Para uma parcela crescente da juventude brasileira, especialmente entre adolescentes e jovens adultos, ter um emprego com carteira assinada – regido pela Consolidação das Leis do Trabalho (CLT) – passou a representar um estilo de vida marcado por dificuldades: acordar de madrugada, enfrentar transporte público lotado e lidar com cobranças constantes de chefes, muitas vezes por um salário baixo.
A publicitária F.S., de Mogi das Cruzes (SP), compartilhou em suas redes a surpresa ao ouvir sua filha de 12 anos dizer que estudava para “não virar CLT”. Intrigada, F.S. conversou com outros adolescentes e descobriu que essa visão depreciativa sobre o emprego formal é comum entre os mais jovens, que associam o regime à falta de liberdade e ao insucesso.
A CLT, criada em 1943, garante uma série de direitos trabalhistas, como férias, 13º salário e seguro-desemprego. No entanto, memes e desabafos nas redes sociais mostram que, para muitos jovens, o regime virou motivo de piada ou até desprezo.
Especialistas apontam que esse sentimento tem raízes históricas e socioeconômicas. A antropóloga R. P.-M., por exemplo, afirma que o trabalho formal no Brasil, especialmente para a população de baixa renda, é historicamente mal remunerado, exaustivo e marcado por desrespeito. Por isso, muitos preferem buscar alternativas que ofereçam mais autonomia – mesmo que sem garantias legais.
As transformações digitais e o crescimento das redes sociais têm incentivado jovens a empreender online. Influenciadores como E.C., de 19 anos, conhecido como “Kinho”, ganham espaço ao defenderem um estilo de vida fora do “sistema CLT”, promovendo uma ideia de liberdade financeira e flexibilidade. Outros, como A.F., de 17 anos, largaram os estudos para abrir empresas voltadas ao marketing digital, prometendo ensinar jovens a faturar na internet.
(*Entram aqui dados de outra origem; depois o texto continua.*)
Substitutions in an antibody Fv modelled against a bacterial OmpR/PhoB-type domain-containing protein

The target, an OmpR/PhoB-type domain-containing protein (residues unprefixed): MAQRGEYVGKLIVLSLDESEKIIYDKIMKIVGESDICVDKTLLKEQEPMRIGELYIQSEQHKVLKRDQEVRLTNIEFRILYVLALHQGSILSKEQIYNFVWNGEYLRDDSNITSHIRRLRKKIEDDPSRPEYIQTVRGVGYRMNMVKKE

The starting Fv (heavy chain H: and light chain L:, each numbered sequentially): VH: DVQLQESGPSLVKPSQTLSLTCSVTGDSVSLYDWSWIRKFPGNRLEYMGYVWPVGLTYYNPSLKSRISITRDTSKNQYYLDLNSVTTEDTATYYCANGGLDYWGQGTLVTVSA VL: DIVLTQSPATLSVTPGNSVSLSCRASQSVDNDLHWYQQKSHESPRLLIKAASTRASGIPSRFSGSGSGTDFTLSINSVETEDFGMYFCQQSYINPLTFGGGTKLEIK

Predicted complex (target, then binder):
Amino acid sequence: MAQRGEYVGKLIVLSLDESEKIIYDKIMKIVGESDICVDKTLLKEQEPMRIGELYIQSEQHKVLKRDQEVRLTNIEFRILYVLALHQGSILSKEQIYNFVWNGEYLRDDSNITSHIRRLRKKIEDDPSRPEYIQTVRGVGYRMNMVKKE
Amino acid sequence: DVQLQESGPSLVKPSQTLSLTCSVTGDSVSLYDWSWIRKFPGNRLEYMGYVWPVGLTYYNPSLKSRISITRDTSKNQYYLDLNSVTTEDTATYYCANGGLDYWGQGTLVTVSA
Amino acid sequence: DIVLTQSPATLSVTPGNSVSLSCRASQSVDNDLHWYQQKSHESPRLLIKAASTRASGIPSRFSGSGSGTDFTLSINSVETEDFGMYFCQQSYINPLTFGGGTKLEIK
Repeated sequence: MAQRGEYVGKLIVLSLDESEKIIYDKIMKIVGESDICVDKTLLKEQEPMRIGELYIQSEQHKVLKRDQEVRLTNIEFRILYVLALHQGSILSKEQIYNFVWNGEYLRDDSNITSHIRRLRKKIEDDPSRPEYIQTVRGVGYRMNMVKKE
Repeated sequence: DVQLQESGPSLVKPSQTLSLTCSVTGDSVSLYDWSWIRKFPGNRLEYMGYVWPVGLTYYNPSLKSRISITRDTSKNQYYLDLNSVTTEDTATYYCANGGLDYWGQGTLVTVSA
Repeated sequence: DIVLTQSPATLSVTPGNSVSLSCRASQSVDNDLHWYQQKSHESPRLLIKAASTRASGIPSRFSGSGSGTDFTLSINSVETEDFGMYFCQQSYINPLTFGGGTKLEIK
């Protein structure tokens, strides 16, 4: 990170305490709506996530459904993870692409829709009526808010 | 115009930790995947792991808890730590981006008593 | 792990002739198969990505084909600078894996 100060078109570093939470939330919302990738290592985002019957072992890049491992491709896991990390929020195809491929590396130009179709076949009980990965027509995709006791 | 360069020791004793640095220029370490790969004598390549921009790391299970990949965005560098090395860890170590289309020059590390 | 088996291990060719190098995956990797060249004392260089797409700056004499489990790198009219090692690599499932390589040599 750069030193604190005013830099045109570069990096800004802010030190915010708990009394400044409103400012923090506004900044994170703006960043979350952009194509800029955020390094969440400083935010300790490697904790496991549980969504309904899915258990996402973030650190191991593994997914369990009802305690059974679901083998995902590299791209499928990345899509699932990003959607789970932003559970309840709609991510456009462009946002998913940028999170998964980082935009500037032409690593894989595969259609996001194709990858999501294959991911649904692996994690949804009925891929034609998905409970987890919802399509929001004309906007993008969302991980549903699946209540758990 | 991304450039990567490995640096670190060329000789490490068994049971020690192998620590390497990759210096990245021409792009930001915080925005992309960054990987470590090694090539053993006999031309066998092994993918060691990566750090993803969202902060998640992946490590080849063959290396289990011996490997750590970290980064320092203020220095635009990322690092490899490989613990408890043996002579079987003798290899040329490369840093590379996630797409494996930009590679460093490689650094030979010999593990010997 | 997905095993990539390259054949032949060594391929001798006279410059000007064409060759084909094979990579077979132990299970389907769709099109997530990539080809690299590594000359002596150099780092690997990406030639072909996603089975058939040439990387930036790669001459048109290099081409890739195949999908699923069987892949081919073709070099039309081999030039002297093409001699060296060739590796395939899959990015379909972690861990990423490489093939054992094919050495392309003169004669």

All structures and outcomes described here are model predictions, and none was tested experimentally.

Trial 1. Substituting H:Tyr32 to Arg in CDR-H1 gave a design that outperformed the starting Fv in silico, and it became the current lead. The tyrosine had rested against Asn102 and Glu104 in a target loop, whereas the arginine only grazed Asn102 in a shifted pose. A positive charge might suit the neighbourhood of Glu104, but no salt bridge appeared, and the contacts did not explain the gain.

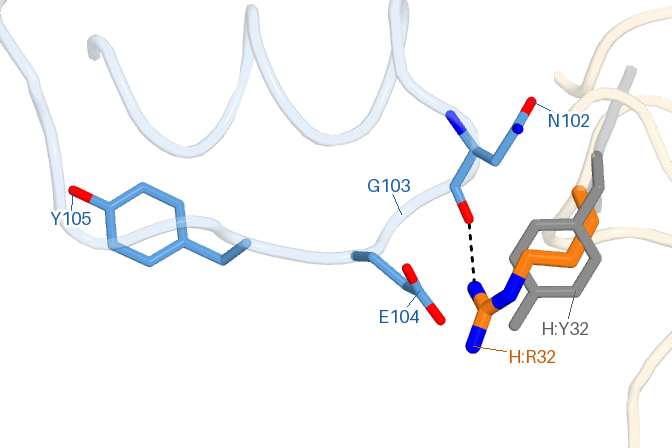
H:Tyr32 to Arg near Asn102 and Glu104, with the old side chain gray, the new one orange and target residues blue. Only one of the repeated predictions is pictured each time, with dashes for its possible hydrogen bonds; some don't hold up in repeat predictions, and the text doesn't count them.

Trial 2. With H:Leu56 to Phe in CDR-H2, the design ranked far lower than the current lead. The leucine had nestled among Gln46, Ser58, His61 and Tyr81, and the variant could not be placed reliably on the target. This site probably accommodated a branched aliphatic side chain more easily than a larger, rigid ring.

No entanto, essa realidade vendida como acessível para todos é, na prática, limitada a poucos. Estudo realizado por pesquisadores da University College Dublin analisou milhares de contas de aspirantes a influenciadores e mostrou que menos de 2% conseguiram passar de 5 mil seguidores em quatro meses. A maioria dos que tentam não consegue obter renda significativa, e muitos enfrentam frustrações e dívidas por acreditarem em promessas irreais.
Apesar disso, a ideia de “rasgar a carteira” persiste. A designer F.S.N., de Porto Alegre (RS), argumenta que os benefícios da CLT — como plano de saúde, estabilidade e férias remuneradas — não são facilmente compensados no modelo autônomo. Segundo ela, “empreender parece atrativo, mas exige mais horas, múltiplas funções e lida com incertezas”.
Dados do FGV Ibre confirmam esse cenário: em 2024, 67,7% dos trabalhadores autônomos disseram preferir um emprego formal. Além disso, 45% afirmaram atuar por conta própria por necessidade, não por escolha.
O historiador P.F., da UFRJ, defende que a crítica à CLT é equivocada e que os problemas do mercado de trabalho brasileiro têm mais a ver com o sistema capitalista do que com a legislação em si. Ele alerta que, embora mudanças sejam necessárias para acompanhar novas formas de trabalho, o foco deve ser na ampliação de direitos — e não na sua eliminação.
Já R. P.-M. destaca que a luta deve ser por melhorias nas condições do trabalho formal. Para ela, é essencial mostrar aos jovens que vale a pena estudar e buscar estabilidade. “Os países mais desenvolvidos apostam na valorização da educação e do trabalho digno. Precisamos resgatar esse caminho.”